Below are the records; copy each line in which "near" can be found.

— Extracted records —
- - -
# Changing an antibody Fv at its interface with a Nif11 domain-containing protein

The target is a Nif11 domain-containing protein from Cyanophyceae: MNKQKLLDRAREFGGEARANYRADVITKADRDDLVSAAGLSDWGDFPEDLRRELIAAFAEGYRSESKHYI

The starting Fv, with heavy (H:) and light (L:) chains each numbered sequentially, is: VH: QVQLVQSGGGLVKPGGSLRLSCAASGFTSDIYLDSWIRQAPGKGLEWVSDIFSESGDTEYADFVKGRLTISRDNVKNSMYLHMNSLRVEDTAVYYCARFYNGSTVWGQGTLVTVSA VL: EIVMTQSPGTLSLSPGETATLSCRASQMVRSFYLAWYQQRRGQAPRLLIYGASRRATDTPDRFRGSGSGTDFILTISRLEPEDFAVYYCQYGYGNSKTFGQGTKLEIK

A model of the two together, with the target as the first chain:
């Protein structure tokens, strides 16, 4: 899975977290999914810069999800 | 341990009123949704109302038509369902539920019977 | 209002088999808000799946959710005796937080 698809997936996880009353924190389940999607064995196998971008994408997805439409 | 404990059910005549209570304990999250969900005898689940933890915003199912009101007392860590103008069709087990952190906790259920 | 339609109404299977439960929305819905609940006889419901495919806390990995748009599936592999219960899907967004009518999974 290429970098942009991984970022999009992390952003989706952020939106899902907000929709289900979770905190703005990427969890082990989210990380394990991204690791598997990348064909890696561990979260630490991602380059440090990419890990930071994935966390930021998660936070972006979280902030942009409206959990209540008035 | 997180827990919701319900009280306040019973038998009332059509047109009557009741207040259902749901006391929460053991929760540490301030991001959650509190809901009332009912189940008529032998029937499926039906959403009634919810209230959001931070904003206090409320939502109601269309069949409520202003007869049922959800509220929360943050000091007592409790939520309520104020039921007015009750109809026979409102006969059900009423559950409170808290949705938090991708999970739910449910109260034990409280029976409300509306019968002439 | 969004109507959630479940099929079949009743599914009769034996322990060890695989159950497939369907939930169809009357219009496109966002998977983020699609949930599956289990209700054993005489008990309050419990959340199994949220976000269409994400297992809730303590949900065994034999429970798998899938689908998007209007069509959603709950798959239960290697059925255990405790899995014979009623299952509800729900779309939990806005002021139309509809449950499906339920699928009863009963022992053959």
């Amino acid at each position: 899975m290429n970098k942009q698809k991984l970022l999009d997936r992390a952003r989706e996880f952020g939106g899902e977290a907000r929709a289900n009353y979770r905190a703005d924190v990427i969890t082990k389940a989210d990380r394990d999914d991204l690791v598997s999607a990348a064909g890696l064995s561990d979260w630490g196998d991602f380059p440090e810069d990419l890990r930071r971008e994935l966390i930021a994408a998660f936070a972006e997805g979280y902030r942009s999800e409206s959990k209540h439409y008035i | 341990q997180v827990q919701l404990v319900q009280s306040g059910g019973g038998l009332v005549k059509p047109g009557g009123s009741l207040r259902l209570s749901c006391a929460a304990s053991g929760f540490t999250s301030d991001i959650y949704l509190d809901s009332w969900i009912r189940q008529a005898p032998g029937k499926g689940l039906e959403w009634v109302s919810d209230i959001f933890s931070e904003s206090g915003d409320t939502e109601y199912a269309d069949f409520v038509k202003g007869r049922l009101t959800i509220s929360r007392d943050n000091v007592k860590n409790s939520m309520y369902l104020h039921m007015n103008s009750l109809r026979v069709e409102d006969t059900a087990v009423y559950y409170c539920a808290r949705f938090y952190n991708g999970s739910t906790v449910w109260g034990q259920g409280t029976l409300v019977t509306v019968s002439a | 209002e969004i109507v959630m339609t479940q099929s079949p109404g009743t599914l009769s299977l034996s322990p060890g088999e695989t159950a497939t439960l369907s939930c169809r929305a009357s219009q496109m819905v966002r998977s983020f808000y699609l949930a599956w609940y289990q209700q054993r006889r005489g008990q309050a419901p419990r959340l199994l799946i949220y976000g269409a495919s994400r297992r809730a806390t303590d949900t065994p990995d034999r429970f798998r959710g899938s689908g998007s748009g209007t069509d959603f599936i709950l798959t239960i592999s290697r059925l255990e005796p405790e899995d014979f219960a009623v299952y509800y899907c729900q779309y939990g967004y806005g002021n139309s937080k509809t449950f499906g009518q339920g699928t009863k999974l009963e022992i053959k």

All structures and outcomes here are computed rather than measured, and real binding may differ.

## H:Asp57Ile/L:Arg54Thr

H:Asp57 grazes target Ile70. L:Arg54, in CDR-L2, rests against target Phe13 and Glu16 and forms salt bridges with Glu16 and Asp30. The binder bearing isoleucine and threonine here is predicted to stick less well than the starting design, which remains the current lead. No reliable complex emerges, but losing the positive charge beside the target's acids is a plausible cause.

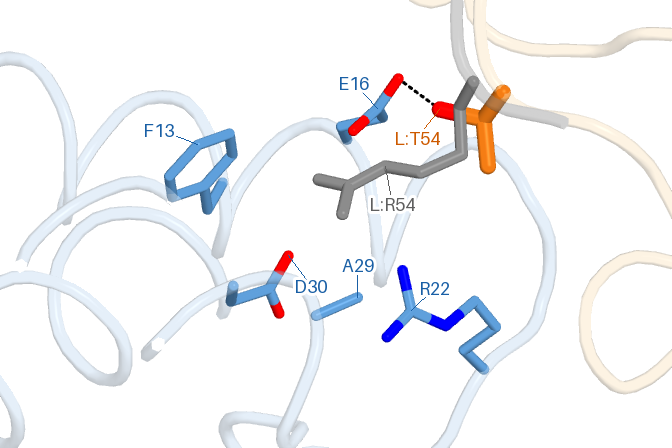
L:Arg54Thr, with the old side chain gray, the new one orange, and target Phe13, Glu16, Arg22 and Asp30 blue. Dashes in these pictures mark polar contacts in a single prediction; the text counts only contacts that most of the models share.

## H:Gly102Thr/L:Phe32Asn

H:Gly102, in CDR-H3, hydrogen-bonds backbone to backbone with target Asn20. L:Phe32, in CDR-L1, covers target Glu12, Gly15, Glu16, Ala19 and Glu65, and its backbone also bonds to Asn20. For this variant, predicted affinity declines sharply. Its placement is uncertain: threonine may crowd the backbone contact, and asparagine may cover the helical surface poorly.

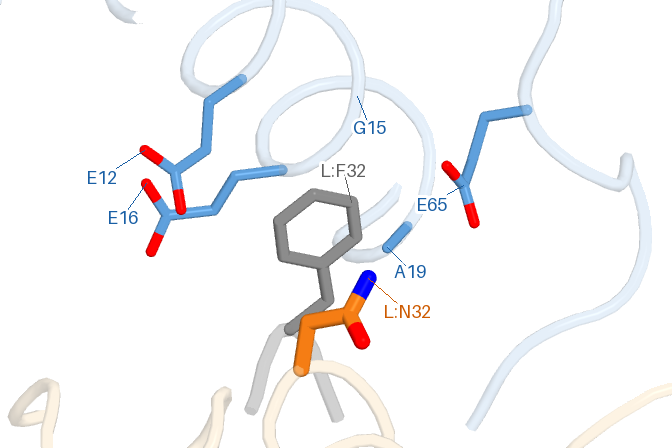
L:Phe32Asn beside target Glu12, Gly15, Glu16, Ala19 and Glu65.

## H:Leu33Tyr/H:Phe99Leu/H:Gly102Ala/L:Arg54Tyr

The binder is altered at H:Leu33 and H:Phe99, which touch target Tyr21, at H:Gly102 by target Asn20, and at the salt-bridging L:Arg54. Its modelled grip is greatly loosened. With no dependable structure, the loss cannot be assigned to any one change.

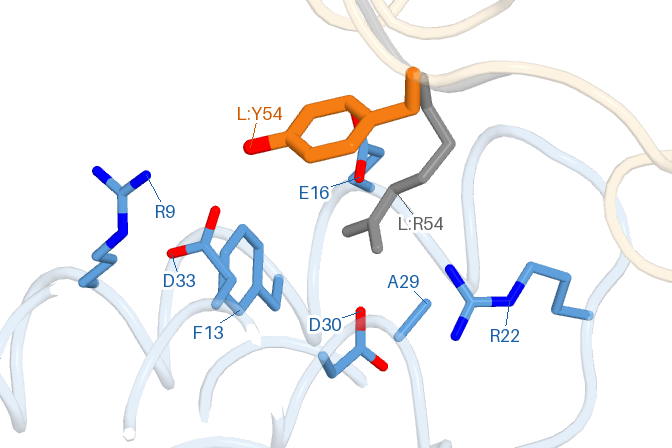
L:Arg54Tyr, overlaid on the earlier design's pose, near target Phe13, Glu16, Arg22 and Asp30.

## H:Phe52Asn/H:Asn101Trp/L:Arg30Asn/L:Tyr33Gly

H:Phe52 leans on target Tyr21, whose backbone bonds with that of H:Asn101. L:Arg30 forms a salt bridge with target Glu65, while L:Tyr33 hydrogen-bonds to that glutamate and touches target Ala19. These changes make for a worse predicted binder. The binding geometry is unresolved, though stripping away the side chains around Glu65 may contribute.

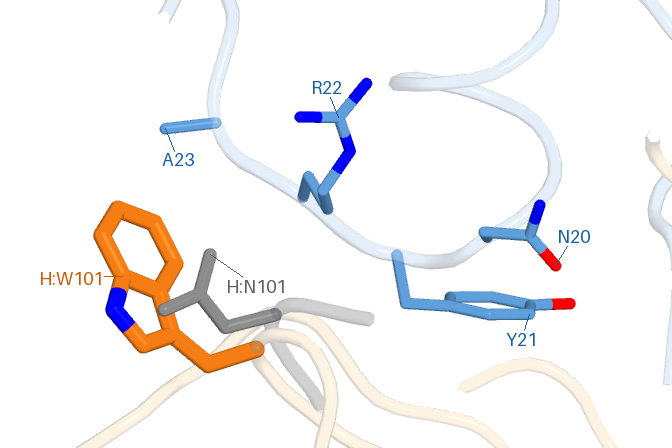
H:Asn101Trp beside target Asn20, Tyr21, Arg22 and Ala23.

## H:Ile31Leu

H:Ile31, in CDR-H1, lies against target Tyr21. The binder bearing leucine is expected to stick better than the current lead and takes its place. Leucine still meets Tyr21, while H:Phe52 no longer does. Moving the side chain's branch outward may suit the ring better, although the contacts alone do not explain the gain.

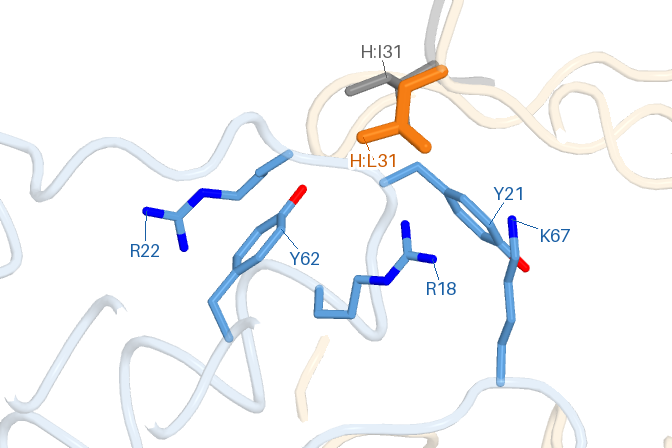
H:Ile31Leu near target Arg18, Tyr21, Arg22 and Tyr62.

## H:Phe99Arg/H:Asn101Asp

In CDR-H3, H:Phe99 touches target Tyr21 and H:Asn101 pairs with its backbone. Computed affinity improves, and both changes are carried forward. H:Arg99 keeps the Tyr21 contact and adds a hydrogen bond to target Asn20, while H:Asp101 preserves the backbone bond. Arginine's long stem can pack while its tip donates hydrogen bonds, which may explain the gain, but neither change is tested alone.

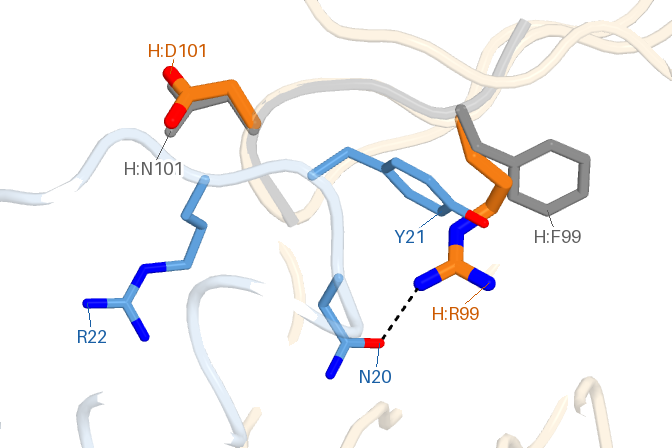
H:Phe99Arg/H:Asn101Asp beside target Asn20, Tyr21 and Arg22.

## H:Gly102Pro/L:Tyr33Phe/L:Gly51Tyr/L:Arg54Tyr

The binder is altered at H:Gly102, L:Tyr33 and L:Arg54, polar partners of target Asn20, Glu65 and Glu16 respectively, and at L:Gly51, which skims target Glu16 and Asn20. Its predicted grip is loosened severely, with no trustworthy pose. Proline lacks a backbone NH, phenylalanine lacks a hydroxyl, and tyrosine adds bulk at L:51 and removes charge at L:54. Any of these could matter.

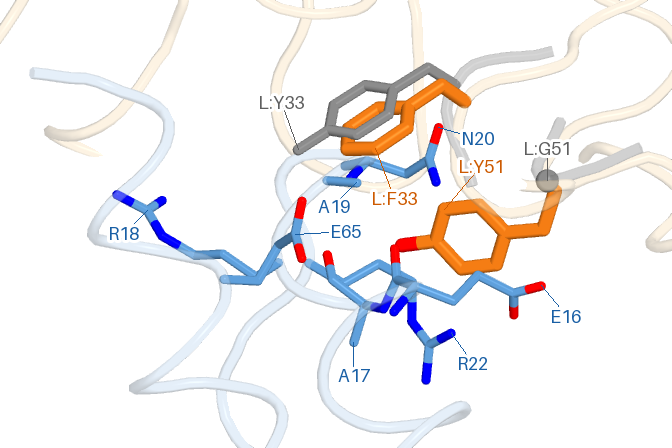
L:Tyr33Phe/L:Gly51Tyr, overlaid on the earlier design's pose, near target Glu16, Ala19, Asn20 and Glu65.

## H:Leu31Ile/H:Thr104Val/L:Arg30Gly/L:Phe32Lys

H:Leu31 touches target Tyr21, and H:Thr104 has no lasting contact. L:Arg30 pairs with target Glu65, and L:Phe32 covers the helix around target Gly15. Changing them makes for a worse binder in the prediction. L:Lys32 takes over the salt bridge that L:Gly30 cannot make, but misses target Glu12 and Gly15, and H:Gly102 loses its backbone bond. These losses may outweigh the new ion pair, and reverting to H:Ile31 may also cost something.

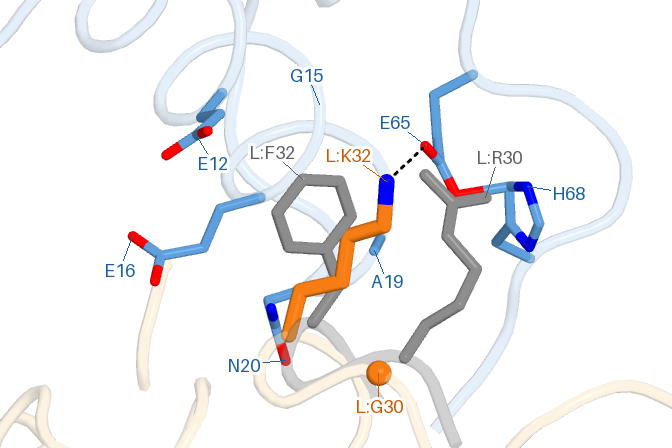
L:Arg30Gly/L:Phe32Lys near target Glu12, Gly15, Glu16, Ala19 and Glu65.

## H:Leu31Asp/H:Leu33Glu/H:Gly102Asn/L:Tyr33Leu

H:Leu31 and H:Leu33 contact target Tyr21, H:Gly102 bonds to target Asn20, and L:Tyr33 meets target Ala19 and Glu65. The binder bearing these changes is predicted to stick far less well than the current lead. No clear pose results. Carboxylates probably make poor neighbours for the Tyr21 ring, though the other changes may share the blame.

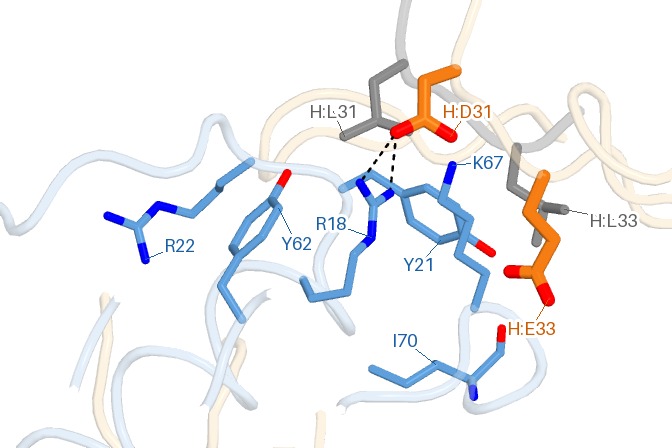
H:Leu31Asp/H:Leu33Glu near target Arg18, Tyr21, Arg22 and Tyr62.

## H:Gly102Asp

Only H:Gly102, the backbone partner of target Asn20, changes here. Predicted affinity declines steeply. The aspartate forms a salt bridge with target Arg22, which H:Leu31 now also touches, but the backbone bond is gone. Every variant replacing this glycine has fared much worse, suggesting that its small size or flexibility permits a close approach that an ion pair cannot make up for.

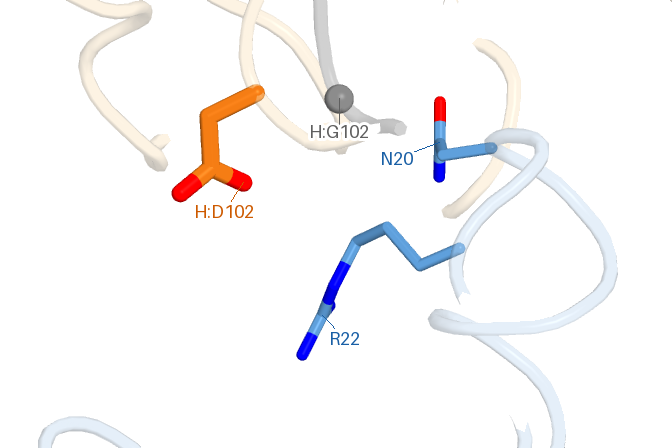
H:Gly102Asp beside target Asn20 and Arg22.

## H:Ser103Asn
- - -
— Exercise response —
L:Arg54Tyr, overlaid on the earlier design's pose, near target Phe13, Glu16, Arg22 and Asp30.
H:Ile31Leu near target Arg18, Tyr21, Arg22 and Tyr62.
L:Tyr33Phe/L:Gly51Tyr, overlaid on the earlier design's pose, near target Glu16, Ala19, Asn20 and Glu65.
L:Arg30Gly/L:Phe32Lys near target Glu12, Gly15, Glu16, Ala19 and Glu65.
H:Leu31Asp/H:Leu33Glu near target Arg18, Tyr21, Arg22 and Tyr62.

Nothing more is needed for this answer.